• Work task:
This exercise needs all of the entries set down again, exactly as they read.

[Stored items from a collection]
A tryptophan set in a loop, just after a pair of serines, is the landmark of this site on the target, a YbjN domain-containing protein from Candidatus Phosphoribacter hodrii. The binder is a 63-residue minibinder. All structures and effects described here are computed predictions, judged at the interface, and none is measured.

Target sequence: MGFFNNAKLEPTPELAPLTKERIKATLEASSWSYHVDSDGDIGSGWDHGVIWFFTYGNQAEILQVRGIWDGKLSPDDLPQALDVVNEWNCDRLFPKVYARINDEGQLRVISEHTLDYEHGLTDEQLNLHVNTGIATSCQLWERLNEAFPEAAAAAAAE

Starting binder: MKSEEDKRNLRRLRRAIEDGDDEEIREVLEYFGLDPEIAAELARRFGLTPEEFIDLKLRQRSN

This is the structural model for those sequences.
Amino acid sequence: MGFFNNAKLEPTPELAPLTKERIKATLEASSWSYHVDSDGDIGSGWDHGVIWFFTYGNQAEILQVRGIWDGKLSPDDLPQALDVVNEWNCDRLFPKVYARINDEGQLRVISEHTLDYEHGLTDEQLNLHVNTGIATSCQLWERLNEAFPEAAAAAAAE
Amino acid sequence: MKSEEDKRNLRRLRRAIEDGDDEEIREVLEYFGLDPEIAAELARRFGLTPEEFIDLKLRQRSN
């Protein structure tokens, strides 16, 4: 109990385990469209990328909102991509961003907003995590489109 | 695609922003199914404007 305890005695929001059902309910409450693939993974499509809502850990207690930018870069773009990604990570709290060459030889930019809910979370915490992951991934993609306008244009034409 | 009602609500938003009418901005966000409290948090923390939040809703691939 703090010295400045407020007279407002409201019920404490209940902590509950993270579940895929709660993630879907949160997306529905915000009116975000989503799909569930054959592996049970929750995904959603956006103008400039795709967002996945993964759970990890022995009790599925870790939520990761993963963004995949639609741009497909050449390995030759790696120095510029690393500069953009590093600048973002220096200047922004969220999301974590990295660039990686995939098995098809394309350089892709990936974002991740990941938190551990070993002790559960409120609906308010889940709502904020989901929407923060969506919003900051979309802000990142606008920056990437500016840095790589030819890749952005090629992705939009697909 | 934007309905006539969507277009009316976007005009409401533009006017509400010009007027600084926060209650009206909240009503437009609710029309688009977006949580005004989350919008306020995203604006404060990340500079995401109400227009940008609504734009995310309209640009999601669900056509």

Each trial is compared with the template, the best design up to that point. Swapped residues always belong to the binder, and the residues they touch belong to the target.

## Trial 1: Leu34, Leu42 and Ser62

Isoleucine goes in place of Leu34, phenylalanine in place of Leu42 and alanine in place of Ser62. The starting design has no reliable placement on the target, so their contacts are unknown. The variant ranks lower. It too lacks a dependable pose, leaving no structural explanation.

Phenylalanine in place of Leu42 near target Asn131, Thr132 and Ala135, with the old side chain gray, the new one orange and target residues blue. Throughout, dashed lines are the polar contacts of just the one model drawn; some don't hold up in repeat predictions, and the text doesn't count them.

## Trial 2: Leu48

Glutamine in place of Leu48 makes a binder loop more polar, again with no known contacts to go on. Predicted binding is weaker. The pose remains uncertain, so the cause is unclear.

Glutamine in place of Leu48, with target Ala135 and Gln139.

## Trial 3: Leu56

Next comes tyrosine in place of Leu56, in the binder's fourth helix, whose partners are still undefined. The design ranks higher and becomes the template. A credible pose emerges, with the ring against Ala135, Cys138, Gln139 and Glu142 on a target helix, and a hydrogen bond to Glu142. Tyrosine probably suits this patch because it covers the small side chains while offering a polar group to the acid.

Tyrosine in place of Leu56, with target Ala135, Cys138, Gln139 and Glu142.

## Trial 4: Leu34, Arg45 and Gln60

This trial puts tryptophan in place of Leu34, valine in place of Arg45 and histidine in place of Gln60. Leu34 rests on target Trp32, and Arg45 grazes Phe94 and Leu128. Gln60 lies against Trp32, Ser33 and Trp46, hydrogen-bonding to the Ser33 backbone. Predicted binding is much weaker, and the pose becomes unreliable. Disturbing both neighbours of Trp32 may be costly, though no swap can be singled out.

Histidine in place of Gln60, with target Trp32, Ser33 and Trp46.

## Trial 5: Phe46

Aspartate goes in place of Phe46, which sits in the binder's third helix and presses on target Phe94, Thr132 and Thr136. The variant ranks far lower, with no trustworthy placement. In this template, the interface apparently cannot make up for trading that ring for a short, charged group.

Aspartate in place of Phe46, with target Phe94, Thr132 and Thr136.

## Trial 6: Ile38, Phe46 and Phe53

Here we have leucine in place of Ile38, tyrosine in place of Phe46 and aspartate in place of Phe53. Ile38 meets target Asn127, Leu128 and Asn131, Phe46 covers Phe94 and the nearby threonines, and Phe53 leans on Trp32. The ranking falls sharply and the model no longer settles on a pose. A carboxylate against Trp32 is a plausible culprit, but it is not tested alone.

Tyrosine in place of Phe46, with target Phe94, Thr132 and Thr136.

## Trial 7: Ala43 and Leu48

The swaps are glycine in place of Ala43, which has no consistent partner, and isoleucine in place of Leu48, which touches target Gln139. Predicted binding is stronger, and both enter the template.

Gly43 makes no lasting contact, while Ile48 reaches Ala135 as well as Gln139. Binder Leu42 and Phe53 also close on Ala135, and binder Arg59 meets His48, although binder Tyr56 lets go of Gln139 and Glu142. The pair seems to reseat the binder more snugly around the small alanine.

• Answer space:
A tryptophan set in a loop, just after a pair of serines, is the landmark of this site on the target, a YbjN domain-containing protein from Candidatus Phosphoribacter hodrii. The binder is a 63-residue minibinder. All structures and effects described here are computed predictions, judged at the interface, and none is measured.

Target sequence: MGFFNNAKLEPTPELAPLTKERIKATLEASSWSYHVDSDGDIGSGWDHGVIWFFTYGNQAEILQVRGIWDGKLSPDDLPQALDVVNEWNCDRLFPKVYARINDEGQLRVISEHTLDYEHGLTDEQLNLHVNTGIATSCQLWERLNEAFPEAAAAAAAE

Starting binder: MKSEEDKRNLRRLRRAIEDGDDEEIREVLEYFGLDPEIAAELARRFGLTPEEFIDLKLRQRSN

This is the structural model for those sequences.
Amino acid sequence: MGFFNNAKLEPTPELAPLTKERIKATLEASSWSYHVDSDGDIGSGWDHGVIWFFTYGNQAEILQVRGIWDGKLSPDDLPQALDVVNEWNCDRLFPKVYARINDEGQLRVISEHTLDYEHGLTDEQLNLHVNTGIATSCQLWERLNEAFPEAAAAAAAE
Amino acid sequence: MKSEEDKRNLRRLRRAIEDGDDEEIREVLEYFGLDPEIAAELARRFGLTPEEFIDLKLRQRSN
């Protein structure tokens, strides 16, 4: 109990385990469209990328909102991509961003907003995590489109 | 695609922003199914404007 305890005695929001059902309910409450693939993974499509809502850990207690930018870069773009990604990570709290060459030889930019809910979370915490992951991934993609306008244009034409 | 009602609500938003009418901005966000409290948090923390939040809703691939 703090010295400045407020007279407002409201019920404490209940902590509950993270579940895929709660993630879907949160997306529905915000009116975000989503799909569930054959592996049970929750995904959603956006103008400039795709967002996945993964759970990890022995009790599925870790939520990761993963963004995949639609741009497909050449390995030759790696120095510029690393500069953009590093600048973002220096200047922004969220999301974590990295660039990686995939098995098809394309350089892709990936974002991740990941938190551990070993002790559960409120609906308010889940709502904020989901929407923060969506919003900051979309802000990142606008920056990437500016840095790589030819890749952005090629992705939009697909 | 934007309905006539969507277009009316976007005009409401533009006017509400010009007027600084926060209650009206909240009503437009609710029309688009977006949580005004989350919008306020995203604006404060990340500079995401109400227009940008609504734009995310309209640009999601669900056509």

Each trial is compared with the template, the best design up to that point. Swapped residues always belong to the binder, and the residues they touch belong to the target.

## Trial 1: Leu34, Leu42 and Ser62

Isoleucine goes in place of Leu34, phenylalanine in place of Leu42 and alanine in place of Ser62. The starting design has no reliable placement on the target, so their contacts are unknown. The variant ranks lower. It too lacks a dependable pose, leaving no structural explanation.

Phenylalanine in place of Leu42 near target Asn131, Thr132 and Ala135, with the old side chain gray, the new one orange and target residues blue. Throughout, dashed lines are the polar contacts of just the one model drawn; some don't hold up in repeat predictions, and the text doesn't count them.

## Trial 2: Leu48

Glutamine in place of Leu48 makes a binder loop more polar, again with no known contacts to go on. Predicted binding is weaker. The pose remains uncertain, so the cause is unclear.

Glutamine in place of Leu48, with target Ala135 and Gln139.

## Trial 3: Leu56

Next comes tyrosine in place of Leu56, in the binder's fourth helix, whose partners are still undefined. The design ranks higher and becomes the template. A credible pose emerges, with the ring against Ala135, Cys138, Gln139 and Glu142 on a target helix, and a hydrogen bond to Glu142. Tyrosine probably suits this patch because it covers the small side chains while offering a polar group to the acid.

Tyrosine in place of Leu56, with target Ala135, Cys138, Gln139 and Glu142.

## Trial 4: Leu34, Arg45 and Gln60

This trial puts tryptophan in place of Leu34, valine in place of Arg45 and histidine in place of Gln60. Leu34 rests on target Trp32, and Arg45 grazes Phe94 and Leu128. Gln60 lies against Trp32, Ser33 and Trp46, hydrogen-bonding to the Ser33 backbone. Predicted binding is much weaker, and the pose becomes unreliable. Disturbing both neighbours of Trp32 may be costly, though no swap can be singled out.

Histidine in place of Gln60, with target Trp32, Ser33 and Trp46.

## Trial 5: Phe46

Aspartate goes in place of Phe46, which sits in the binder's third helix and presses on target Phe94, Thr132 and Thr136. The variant ranks far lower, with no trustworthy placement. In this template, the interface apparently cannot make up for trading that ring for a short, charged group.

Aspartate in place of Phe46, with target Phe94, Thr132 and Thr136.

## Trial 6: Ile38, Phe46 and Phe53

Here we have leucine in place of Ile38, tyrosine in place of Phe46 and aspartate in place of Phe53. Ile38 meets target Asn127, Leu128 and Asn131, Phe46 covers Phe94 and the nearby threonines, and Phe53 leans on Trp32. The ranking falls sharply and the model no longer settles on a pose. A carboxylate against Trp32 is a plausible culprit, but it is not tested alone.

Tyrosine in place of Phe46, with target Phe94, Thr132 and Thr136.

## Trial 7: Ala43 and Leu48

The swaps are glycine in place of Ala43, which has no consistent partner, and isoleucine in place of Leu48, which touches target Gln139. Predicted binding is stronger, and both enter the template.

Gly43 makes no lasting contact, while Ile48 reaches Ala135 as well as Gln139. Binder Leu42 and Phe53 also close on Ala135, and binder Arg59 meets His48, although binder Tyr56 lets go of Gln139 and Glu142. The pair seems to reseat the binder more snugly around the small alanine.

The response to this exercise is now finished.